COMPLEXITY 14. I know from living abroad and in cities here that I would like a condominium I could clean in 4 hours a week, with no yard work, and that I could just lock up and leave for weeks on end if I want to. I have the kind of house I like for Maringouin, but I dream of an apartment in town with an interior patio and fountain.

Last night my study looked like a discotheque because two police cars decided to park across the street waiting for drug dealers, and flash revolving lights around the block. This is why I do not use the garden I have more, and why I point out to you that rural life is hardly peaceful.

DESIRE 15. My dream house is a large loft room with a balcony overlooking the sea. Behind the large room, which would be a living room / library / study with a loft bed, would be a kitchen, a deck or veranda, a patio with a fountain, and a vegetable garden.

In Houston, if I made more than I do now, I could live in this building, which has two bedroom, two bath apartments with circular balconies and city views — and a pool — that they are selling for $300K and less. The condo fee is $1,000 a month but considering what you get for that, and the expenses you do not have because of it, it may be reasonable.

Because, one must realize, on exterior maintenance now — lawn service, plants, garden tools, my time, house washing, gutter and roof repair, paint — I am already averaging a few hundred dollars a month.

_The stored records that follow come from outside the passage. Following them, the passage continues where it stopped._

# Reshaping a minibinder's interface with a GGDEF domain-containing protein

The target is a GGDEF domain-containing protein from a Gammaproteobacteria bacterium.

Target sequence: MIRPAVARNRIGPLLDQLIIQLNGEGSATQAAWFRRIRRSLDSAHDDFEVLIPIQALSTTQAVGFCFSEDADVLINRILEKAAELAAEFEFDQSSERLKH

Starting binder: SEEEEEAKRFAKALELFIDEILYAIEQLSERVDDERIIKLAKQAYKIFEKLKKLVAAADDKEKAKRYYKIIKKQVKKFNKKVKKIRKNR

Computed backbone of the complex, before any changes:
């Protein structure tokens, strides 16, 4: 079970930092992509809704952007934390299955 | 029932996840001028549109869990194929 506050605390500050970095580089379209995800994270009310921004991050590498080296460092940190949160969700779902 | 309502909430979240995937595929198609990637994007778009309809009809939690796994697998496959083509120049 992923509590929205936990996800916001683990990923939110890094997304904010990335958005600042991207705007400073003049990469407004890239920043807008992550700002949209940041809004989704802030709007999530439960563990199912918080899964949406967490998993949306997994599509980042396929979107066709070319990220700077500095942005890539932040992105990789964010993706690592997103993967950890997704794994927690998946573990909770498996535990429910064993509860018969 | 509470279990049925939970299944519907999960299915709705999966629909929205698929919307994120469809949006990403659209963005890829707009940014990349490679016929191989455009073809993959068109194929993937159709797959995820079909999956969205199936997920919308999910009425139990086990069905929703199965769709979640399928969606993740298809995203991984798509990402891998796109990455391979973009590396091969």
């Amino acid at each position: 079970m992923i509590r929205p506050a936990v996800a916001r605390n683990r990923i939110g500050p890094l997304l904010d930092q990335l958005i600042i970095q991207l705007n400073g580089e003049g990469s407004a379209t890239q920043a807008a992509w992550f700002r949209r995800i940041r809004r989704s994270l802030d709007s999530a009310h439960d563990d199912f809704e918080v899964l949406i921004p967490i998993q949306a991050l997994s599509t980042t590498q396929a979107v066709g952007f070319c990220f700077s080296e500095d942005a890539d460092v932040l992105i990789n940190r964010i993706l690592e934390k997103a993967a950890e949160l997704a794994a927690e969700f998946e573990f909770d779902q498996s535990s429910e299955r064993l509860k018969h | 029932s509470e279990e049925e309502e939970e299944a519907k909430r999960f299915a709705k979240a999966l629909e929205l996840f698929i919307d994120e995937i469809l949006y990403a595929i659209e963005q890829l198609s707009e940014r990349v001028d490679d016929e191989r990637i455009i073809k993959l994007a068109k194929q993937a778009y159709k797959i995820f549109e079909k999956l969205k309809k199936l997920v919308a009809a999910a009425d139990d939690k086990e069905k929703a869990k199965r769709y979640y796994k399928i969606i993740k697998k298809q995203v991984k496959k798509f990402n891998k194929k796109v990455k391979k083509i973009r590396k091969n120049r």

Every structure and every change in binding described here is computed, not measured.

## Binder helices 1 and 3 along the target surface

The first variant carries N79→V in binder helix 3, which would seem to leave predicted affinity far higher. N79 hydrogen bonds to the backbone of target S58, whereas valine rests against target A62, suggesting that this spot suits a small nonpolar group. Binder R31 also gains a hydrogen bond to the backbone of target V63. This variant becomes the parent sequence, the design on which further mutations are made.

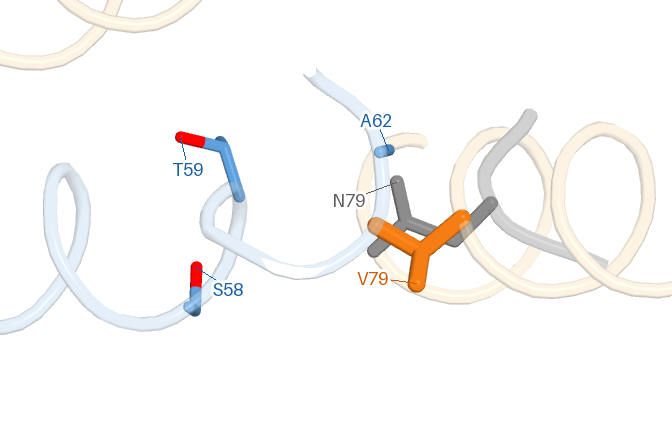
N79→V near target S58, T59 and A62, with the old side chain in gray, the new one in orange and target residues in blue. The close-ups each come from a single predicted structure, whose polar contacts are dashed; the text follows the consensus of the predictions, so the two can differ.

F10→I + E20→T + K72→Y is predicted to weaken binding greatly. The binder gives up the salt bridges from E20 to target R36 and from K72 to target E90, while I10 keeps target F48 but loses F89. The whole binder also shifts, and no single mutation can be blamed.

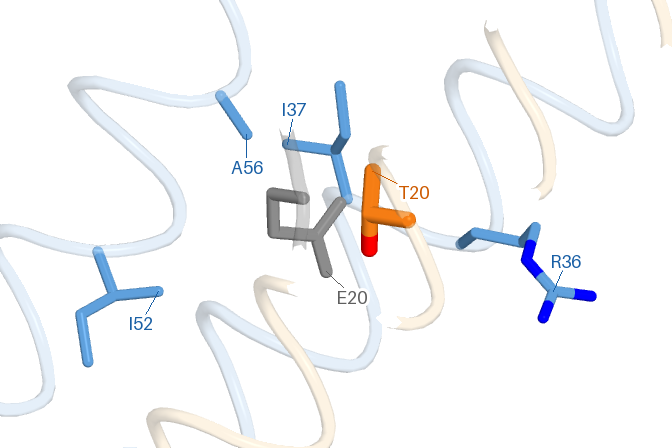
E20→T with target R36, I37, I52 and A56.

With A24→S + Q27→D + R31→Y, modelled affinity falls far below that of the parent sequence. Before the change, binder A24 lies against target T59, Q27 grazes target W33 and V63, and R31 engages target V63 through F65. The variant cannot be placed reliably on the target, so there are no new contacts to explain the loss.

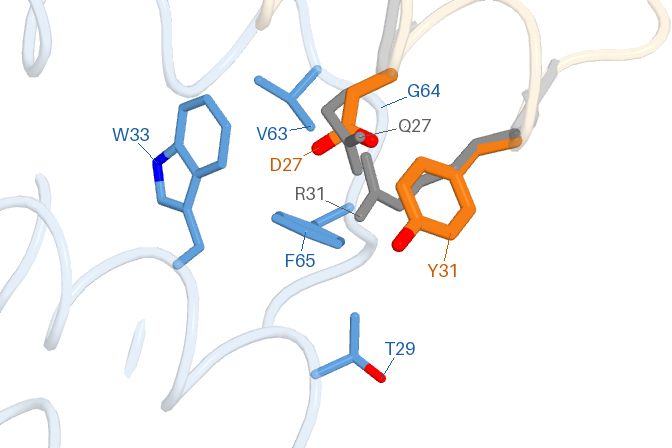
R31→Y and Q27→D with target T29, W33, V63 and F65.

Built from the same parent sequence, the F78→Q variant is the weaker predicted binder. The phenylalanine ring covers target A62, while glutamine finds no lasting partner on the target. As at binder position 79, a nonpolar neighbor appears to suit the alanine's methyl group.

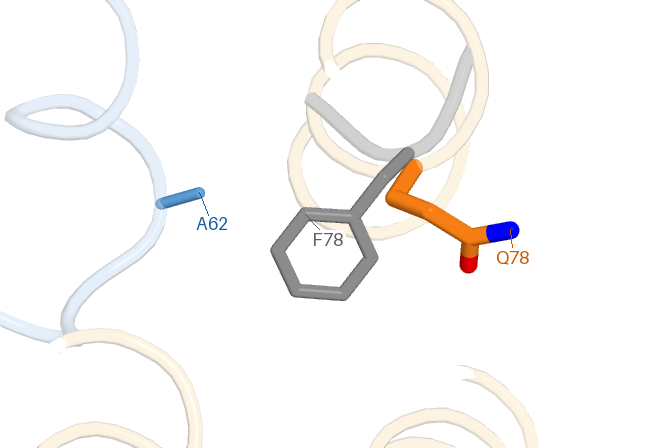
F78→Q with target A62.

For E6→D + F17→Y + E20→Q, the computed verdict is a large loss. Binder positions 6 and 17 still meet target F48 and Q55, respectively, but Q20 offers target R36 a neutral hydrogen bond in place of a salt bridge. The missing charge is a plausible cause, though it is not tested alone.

OVEN 16. How to clean your oven: it is a continuous cleaning oven, which I should have been dusting weekly, it appears, and which now looks less than perfect (and did when I bought the house).  Here are some instructions:

– with ammonia vapors (same article as above – oven and also racks)

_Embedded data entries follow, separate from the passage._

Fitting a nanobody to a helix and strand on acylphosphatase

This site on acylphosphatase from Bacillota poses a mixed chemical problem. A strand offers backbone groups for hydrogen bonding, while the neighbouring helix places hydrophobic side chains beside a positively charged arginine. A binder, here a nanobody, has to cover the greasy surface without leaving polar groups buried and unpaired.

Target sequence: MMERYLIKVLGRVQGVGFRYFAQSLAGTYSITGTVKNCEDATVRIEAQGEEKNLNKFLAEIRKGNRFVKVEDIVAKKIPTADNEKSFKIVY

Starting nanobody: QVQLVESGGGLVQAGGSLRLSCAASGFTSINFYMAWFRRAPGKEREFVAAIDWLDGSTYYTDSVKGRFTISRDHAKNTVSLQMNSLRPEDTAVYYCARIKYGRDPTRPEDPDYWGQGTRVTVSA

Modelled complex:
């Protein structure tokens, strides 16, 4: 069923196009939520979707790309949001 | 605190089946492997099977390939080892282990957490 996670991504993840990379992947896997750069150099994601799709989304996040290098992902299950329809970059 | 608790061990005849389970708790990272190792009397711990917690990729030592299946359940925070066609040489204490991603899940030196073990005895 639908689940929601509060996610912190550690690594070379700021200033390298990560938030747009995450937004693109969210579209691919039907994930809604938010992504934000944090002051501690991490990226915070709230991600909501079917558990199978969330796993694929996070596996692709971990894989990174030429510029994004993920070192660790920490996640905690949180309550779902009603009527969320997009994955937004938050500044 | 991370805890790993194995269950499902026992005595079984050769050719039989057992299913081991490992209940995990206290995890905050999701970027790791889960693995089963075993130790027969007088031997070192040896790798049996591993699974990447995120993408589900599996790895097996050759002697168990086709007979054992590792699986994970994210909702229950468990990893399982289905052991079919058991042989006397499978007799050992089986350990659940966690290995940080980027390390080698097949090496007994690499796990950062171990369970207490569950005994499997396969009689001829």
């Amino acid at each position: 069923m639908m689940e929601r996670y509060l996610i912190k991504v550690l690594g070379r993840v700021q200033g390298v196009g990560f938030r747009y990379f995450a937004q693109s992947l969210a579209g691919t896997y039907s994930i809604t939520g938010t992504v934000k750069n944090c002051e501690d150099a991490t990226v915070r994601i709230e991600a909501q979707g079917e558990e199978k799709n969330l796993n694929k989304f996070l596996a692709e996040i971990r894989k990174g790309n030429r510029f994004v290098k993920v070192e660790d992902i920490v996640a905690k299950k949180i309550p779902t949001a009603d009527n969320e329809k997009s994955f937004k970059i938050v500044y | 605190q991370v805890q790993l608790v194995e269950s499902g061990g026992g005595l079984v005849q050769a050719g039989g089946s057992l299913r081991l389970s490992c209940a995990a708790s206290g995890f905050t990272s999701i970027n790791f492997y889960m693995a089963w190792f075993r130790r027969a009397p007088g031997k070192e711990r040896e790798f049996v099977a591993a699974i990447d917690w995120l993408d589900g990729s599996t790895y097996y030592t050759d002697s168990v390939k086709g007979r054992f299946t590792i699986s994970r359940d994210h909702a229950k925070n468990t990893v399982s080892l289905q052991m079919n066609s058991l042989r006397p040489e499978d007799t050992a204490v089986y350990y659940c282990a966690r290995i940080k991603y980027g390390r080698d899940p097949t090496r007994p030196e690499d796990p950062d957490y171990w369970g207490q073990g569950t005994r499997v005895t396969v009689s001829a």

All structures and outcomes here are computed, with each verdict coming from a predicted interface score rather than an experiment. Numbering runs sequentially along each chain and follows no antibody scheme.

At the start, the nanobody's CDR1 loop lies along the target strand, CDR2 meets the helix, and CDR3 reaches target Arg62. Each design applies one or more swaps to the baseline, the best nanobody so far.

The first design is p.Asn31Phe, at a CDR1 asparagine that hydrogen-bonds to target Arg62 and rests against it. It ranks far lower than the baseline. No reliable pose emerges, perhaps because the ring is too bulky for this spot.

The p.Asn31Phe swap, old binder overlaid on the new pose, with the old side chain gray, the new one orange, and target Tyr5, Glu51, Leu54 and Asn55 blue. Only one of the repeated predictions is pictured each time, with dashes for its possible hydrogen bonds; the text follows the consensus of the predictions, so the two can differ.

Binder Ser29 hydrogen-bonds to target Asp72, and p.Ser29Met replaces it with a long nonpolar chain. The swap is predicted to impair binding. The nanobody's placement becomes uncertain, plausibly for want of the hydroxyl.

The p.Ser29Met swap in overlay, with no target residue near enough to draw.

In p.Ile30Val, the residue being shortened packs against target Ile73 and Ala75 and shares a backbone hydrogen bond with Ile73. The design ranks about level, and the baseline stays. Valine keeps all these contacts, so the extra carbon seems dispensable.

– with a liquid oven cleaner, a scraper, and Windex – oven but not necessarily racks

with Dawn (which we know cuts grease) and water

with 409 and water – from MSU Extension

Here are a lot of instructions for cleaning oven racks. I like the idea of putting them on newspaper in the driveway, covering with oven cleaner, and then hosing down, although I am sure this is terrible for the environment. Other ideas involve soaking them  in the bathtub with ammonia, or with powdered detergent.

REST 17. Clearly, given how overwhelmed I feel, I must do just one thing to the house and then,  something decadent — like go to the pool and read radical social theory. For I am one of those allegedly contradictory professors who belongs to a fancy gym, fantasizes about luxury condominiums, and reads Marxian writings.

Forsooth, I think I need even more books, films, galleries, and classical music. I think that here in Maringouin, attempting to content myself with folk music and crafts, I undergo starvation to some degree. I tend to think I should not need what I do in fact need.

ACADEMIC INTERLUDE 18. My difficulties with professordom are the primness, the caution, the one-upmanship in so many conversations, the condescension, and my colleagues’ suburban dreams. I appreciate my flexible schedule and my house, and the fact that reading and writing and learning are counted as work. These are things I do not disdain and that am grateful for, but which are do not  match my goals in life exactly.

But I want more direct access to high level intellectual culture than most academic jobs will allow. And as I keep saying, I am happy to work in field in the right circumstances, but in the absence of these I would rather be involved in large projects with an actual impact on policy. I would like to be a member of a working group. My impatience has to do with the desire to move toward these kinds of goals.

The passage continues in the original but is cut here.